The American Academy of Pediatrics voiced alarm over the ACIP’s 8-3 vote, which represents a departure from a three-decade-long practice aimed at protecting infants from Hepatitis B, a virus that can lead to severe health issues, including chronic infection, liver disease, and even death. Gottlieb emphasized that 90% of newborns infected with Hepatitis B during delivery will likely develop chronic infections, underscoring the urgency of immediate vaccination.
In the interview, Gottlieb explained that while older children might clear the infection more easily, infants are particularly vulnerable. The risk of chronic infection significantly increases for newborns if they are not vaccinated right away. He noted that the change could lead to an estimated 1,400 new cases of Hepatitis B in the first year alone, with roughly 25% of those infants potentially facing life-threatening consequences.
Gottlieb criticized the narrative presented by the current administration, which downplays the transmission risk of Hepatitis B. He argued that the assertion that the virus is only transmitted sexually or through contaminated needles misrepresents the reality of how newborns can become infected during delivery.
Another facet of the discussion centered around the composition of the ACIP. Gottlieb expressed concern that some members of the committee may hold anti-vaccine sentiments, suggesting that their influence could shift the body’s credibility and effectiveness in guiding public health policy. He pointed out that significant changes in state legislation, with approximately 17 states already indicating they will disregard ACIP recommendations, could further erode public trust in the organization.

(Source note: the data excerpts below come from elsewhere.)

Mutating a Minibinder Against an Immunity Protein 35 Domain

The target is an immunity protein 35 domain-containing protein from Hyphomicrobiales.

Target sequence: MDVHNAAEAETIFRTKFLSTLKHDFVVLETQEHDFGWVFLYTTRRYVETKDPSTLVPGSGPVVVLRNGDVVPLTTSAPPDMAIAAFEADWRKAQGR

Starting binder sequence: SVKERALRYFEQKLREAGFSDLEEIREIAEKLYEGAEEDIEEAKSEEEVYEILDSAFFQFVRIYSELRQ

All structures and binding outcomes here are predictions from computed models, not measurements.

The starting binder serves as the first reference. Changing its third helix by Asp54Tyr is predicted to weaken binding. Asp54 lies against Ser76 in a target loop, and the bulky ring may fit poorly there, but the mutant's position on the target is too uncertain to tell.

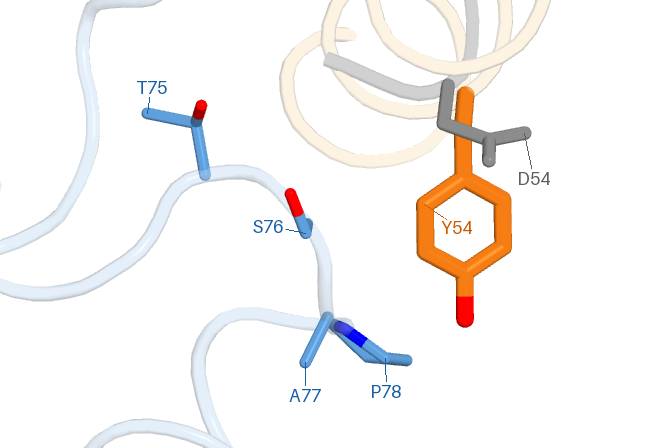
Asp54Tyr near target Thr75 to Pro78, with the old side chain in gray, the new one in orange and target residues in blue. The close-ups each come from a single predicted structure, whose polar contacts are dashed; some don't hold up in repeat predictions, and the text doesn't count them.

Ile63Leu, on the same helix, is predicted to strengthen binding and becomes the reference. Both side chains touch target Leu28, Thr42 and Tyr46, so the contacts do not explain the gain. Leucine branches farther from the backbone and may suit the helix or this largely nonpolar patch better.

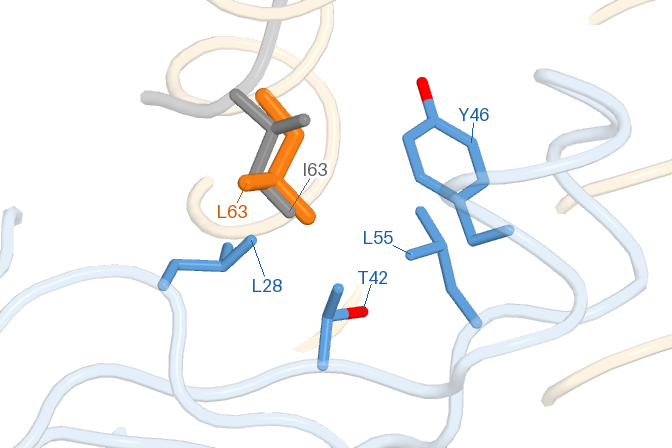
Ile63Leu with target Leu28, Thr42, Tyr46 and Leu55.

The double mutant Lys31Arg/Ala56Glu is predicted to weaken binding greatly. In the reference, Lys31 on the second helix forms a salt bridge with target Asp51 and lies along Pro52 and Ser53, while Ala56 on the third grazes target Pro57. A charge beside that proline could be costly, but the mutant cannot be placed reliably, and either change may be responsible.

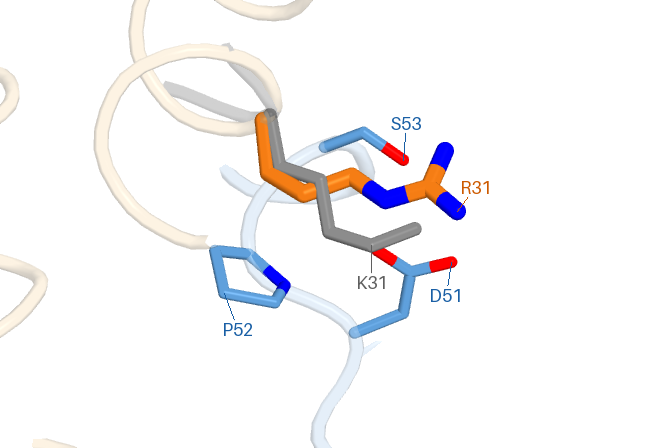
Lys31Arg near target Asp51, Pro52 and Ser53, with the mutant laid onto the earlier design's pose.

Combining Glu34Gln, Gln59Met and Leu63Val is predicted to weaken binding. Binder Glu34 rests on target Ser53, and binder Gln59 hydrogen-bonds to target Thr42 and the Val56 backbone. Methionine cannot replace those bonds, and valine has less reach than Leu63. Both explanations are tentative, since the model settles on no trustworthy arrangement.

Impacts on Vaccine Development and Public Trust
The interview also touched on recent developments within the FDA, particularly concerning vaccine approval processes. Gottlieb noted a troubling trend where the FDA has indicated it will require new studies for vaccine approval, a shift that could hinder the development of future vaccines. He referenced a memo from Dr. Vinay Prasad, the head of the FDA’s vaccine division, which proposed moving away from established practices that allow for faster approval based on immunogenicity data rather than full-scale outcome studies.

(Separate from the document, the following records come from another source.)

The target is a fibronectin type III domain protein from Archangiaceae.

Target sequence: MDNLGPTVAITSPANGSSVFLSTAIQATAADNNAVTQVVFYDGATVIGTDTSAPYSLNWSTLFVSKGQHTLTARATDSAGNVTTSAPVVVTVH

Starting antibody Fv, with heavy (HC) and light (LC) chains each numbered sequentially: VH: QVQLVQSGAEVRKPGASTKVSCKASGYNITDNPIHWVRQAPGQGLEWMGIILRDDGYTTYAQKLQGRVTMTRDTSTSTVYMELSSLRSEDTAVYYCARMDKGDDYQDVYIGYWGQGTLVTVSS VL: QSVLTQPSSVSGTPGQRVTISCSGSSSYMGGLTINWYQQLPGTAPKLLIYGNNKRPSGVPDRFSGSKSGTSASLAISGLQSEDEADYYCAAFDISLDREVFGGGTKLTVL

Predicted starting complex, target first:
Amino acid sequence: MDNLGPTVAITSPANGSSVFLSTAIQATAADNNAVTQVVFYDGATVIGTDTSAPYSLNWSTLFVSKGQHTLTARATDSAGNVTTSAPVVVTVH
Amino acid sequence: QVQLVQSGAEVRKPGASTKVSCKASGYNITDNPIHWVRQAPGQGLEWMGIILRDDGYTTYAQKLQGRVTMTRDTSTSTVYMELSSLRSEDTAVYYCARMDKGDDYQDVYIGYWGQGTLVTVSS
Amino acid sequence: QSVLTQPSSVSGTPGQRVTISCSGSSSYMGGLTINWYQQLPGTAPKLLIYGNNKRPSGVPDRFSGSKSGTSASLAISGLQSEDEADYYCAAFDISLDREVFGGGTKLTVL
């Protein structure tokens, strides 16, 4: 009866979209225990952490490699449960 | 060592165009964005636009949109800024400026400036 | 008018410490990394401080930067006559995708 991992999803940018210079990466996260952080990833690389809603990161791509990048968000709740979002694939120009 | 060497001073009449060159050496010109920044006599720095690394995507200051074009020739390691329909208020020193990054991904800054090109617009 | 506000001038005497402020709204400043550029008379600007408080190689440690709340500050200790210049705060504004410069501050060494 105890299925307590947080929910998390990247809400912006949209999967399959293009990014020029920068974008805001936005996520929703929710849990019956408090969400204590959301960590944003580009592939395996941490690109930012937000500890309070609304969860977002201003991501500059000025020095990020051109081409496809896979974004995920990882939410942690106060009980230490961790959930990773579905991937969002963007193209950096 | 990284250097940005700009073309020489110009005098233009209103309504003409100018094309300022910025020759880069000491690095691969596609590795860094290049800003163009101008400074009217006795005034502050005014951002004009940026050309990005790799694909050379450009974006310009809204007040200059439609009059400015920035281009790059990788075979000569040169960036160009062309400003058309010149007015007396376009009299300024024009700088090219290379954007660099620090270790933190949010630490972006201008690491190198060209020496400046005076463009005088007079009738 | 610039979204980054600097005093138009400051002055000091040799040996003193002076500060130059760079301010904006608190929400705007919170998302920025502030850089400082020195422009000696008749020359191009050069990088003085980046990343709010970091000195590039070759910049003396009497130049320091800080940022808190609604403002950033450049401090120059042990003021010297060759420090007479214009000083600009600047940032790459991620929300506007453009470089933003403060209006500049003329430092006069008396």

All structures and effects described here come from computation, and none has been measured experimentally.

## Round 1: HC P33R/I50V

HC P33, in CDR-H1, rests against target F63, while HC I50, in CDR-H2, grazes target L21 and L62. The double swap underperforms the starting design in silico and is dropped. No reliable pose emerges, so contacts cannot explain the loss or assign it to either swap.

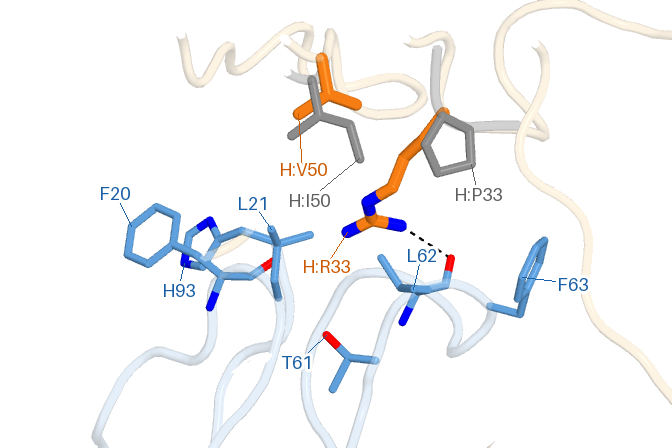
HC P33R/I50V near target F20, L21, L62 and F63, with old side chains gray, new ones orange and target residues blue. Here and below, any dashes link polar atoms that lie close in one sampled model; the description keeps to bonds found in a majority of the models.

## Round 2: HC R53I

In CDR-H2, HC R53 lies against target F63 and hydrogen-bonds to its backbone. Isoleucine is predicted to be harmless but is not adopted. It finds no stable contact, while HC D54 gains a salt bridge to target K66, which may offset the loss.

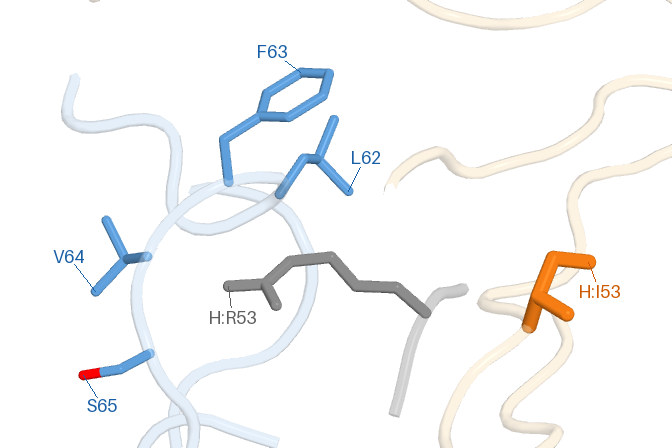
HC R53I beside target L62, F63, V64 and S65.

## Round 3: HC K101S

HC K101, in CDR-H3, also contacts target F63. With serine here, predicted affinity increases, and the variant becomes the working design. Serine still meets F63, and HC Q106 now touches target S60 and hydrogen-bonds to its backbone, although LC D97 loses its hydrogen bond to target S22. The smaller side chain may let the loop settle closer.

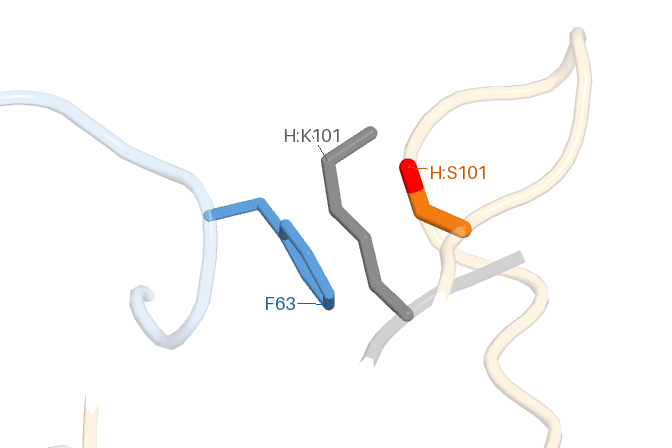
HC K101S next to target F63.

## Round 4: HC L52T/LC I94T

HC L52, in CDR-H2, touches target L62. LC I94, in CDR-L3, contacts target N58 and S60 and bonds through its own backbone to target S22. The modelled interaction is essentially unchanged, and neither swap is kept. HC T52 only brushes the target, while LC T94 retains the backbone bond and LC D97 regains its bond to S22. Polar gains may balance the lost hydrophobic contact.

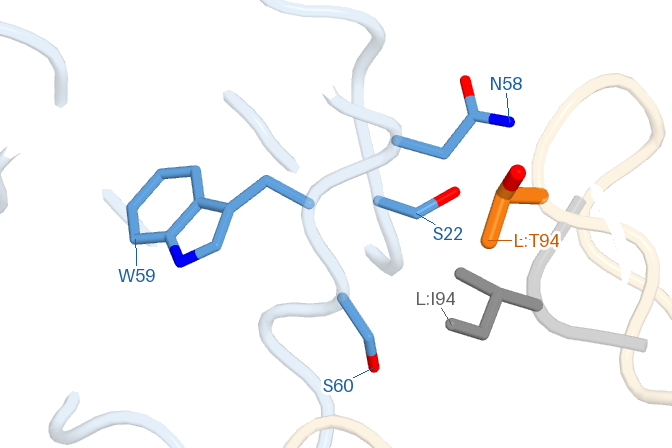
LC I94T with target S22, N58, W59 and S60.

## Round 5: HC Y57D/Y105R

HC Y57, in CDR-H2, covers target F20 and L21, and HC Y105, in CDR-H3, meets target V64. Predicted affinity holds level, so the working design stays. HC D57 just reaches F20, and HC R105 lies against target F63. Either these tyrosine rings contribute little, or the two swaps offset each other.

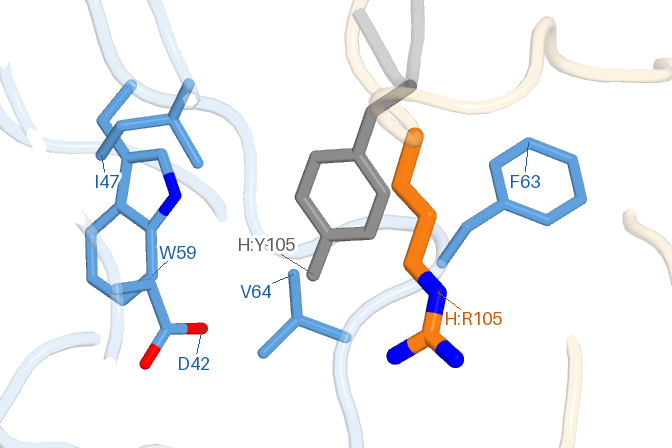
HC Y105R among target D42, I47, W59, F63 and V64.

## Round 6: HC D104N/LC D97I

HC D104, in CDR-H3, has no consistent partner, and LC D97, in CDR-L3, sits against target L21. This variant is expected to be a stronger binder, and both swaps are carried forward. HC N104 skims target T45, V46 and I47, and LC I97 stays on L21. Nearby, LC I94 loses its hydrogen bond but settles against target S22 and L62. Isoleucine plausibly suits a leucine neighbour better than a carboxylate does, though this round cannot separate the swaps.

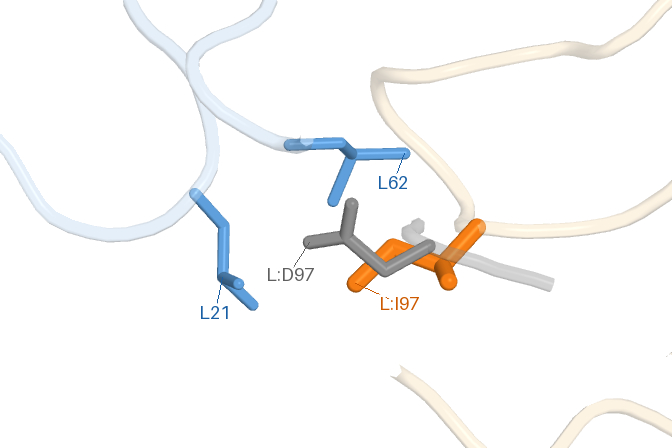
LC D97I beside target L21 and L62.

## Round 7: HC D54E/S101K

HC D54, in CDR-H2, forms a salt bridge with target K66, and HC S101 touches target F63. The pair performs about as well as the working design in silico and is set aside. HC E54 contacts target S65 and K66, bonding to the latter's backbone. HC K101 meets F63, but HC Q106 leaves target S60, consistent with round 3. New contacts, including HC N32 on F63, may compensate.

Gottlieb emphasized that such changes could stifle innovation in vaccine development, making it more challenging to update vaccines annually to combat circulating strains of viruses. This shift in policy comes at a time when public confidence in vaccines is already under scrutiny, as highlighted by a sell-off in biotech stocks following reports of these changes.
The interview concluded with Gottlieb urging transparency from the FDA regarding any adverse event data linked to vaccines, particularly in light of claims regarding deaths post-vaccination. He called for rigorous analysis and public disclosure to restore confidence in regulatory processes and ensure that decisions are grounded in sound science.
As the landscape of U.S. public health policy continues to evolve, the impacts of these changes on vaccination strategies and public perception remain critical concerns for health professionals and families alike.